Funding for the four-year $750,000 project, with additional matching funds from industry partners, was announced March 3 by the Canadian Institutes of Health Research (CIHR) as part of its e-Health Innovation Partnership Program (eHIPP) in collaboration with the National Research Council of Canada Industrial Research Assistance Program. The eHealth fund supports projects aimed at improving the accessibility, coordination and affordability of health care through internet and related technologies.
Whenever possible, most of us prefer a home environment to a hospital stay. Technology already exists to evaluate blood pressure, glucose, activity, weight and other health measures in a home setting. But as the complexity of health care needs increases, especially after surgery or acute care hospitalization, staying at home becomes more challenging.
Aging in Place Technology
As part of the first phase of the project, industry partner Ayogo will create the aging in place technology using the Ayogo Empower™ platform.

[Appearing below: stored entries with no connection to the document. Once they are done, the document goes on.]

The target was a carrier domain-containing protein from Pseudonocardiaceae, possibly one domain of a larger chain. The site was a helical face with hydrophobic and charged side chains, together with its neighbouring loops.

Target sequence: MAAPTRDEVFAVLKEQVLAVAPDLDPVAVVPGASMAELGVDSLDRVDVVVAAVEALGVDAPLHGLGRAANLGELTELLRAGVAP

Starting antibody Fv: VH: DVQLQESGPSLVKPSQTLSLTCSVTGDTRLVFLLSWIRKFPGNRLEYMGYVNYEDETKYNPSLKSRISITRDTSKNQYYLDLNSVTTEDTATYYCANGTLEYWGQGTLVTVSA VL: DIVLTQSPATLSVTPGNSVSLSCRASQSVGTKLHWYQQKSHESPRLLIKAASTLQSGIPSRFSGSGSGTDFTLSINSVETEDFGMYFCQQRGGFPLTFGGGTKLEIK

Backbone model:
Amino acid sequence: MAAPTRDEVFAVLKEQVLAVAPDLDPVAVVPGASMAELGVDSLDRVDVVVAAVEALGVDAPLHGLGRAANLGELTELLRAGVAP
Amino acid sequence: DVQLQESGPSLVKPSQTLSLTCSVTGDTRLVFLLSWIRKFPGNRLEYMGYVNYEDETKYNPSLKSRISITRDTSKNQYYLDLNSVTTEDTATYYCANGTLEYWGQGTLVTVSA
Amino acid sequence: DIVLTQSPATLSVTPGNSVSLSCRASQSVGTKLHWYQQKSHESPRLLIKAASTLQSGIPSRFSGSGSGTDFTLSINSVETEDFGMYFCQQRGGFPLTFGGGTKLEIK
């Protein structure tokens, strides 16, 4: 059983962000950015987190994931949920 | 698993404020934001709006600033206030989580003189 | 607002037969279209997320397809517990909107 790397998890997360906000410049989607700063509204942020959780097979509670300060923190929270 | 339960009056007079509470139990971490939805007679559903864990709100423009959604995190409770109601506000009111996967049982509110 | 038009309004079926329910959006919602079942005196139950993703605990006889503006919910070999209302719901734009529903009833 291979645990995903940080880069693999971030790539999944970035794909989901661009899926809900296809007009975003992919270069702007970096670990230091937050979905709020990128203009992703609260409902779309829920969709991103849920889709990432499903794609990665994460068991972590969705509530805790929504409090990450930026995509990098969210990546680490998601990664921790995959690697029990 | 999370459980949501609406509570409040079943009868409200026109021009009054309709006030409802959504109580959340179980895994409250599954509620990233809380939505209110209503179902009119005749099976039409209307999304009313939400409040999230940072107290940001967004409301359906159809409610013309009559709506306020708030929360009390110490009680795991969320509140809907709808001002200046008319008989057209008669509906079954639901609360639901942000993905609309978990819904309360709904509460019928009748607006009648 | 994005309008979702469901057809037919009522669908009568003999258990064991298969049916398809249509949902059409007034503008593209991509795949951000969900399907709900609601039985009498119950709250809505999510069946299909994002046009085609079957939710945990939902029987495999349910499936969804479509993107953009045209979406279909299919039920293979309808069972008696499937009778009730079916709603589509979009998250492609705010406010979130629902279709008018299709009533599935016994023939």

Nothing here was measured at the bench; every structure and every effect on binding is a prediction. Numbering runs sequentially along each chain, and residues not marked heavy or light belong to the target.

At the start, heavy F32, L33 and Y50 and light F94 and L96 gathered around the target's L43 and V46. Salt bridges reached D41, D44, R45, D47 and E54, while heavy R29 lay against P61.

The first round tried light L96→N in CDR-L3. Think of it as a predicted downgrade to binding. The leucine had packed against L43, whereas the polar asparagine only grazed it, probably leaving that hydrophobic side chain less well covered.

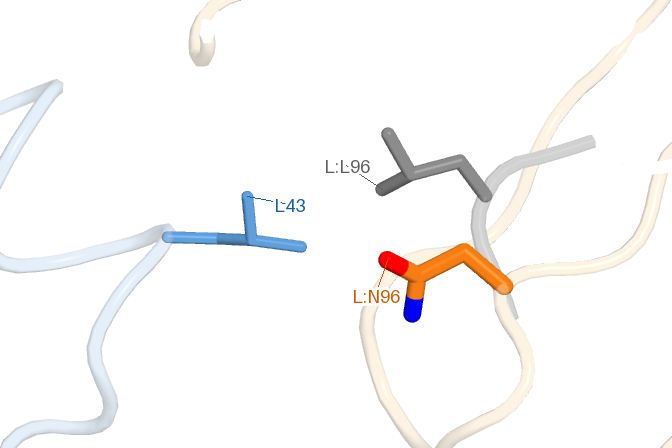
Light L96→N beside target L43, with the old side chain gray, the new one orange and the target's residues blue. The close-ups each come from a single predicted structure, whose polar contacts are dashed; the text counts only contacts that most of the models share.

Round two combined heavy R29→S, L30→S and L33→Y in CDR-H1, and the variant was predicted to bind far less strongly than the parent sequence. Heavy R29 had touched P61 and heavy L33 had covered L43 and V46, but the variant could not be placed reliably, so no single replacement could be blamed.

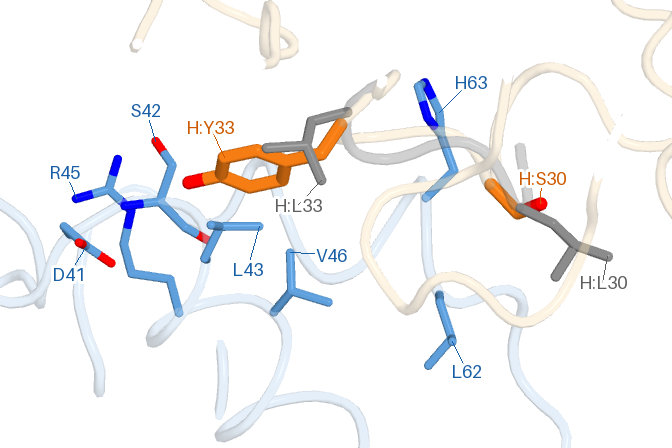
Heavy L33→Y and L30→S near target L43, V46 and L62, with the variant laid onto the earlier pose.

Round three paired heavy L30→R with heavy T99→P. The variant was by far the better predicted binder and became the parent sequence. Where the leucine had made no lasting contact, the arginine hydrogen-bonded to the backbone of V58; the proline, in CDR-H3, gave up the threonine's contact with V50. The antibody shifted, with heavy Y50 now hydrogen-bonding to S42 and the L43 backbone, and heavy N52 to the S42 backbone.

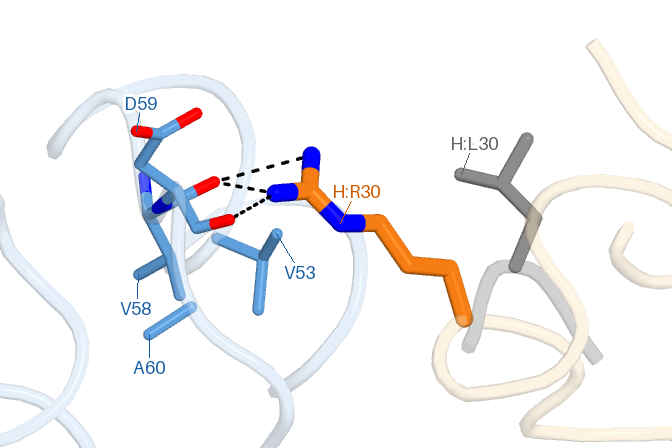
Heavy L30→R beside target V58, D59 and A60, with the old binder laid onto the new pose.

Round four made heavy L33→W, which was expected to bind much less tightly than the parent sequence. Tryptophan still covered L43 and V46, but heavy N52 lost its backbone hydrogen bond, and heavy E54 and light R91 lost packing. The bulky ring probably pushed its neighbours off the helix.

The tablet-based apps will test cognitive functioning and engage patients in their own care.
To assess how seniors are faring as they age in place, the technology fosters daily self-reporting of well-being, health, mobility and physical activity, as well as levels of pain and stress.
Another industry partner, Cerner, will develop the interface needed to integrate and display the information to home and community care teams.
“This is the beginning of another exciting partnership between UVic and Island Health in building what we call a ‘learning health care system’ that integrates new discoveries with an ongoing evaluation of best practices,” says Scott Hofer, director of UVic’s Centre on Aging. “This study will allow us to evaluate how well this additional information about an individual’s health and well-being can be used to tailor care for individuals living at home—with the outcome being a reduction in hospitalizations.”
Hofer is a psychologist who studies long-term changes in cognition and health related to dementia and other age-related conditions. Along with Hofer, the project’s co-principal investigators are: family physician Morgan Price, who teaches health informatics at UVic and is an affiliate with the university’s Division of Medical Sciences; and Jens Weber, a UVic software engineer.
UVic’s Centre on Aging draws on the expertise and experiences of researchers across campus, governments, health organizations and practitioners to understand the social, psychological, environmental and cultural factors that affect us as we age, and apply that new knowledge to health care policy and practice.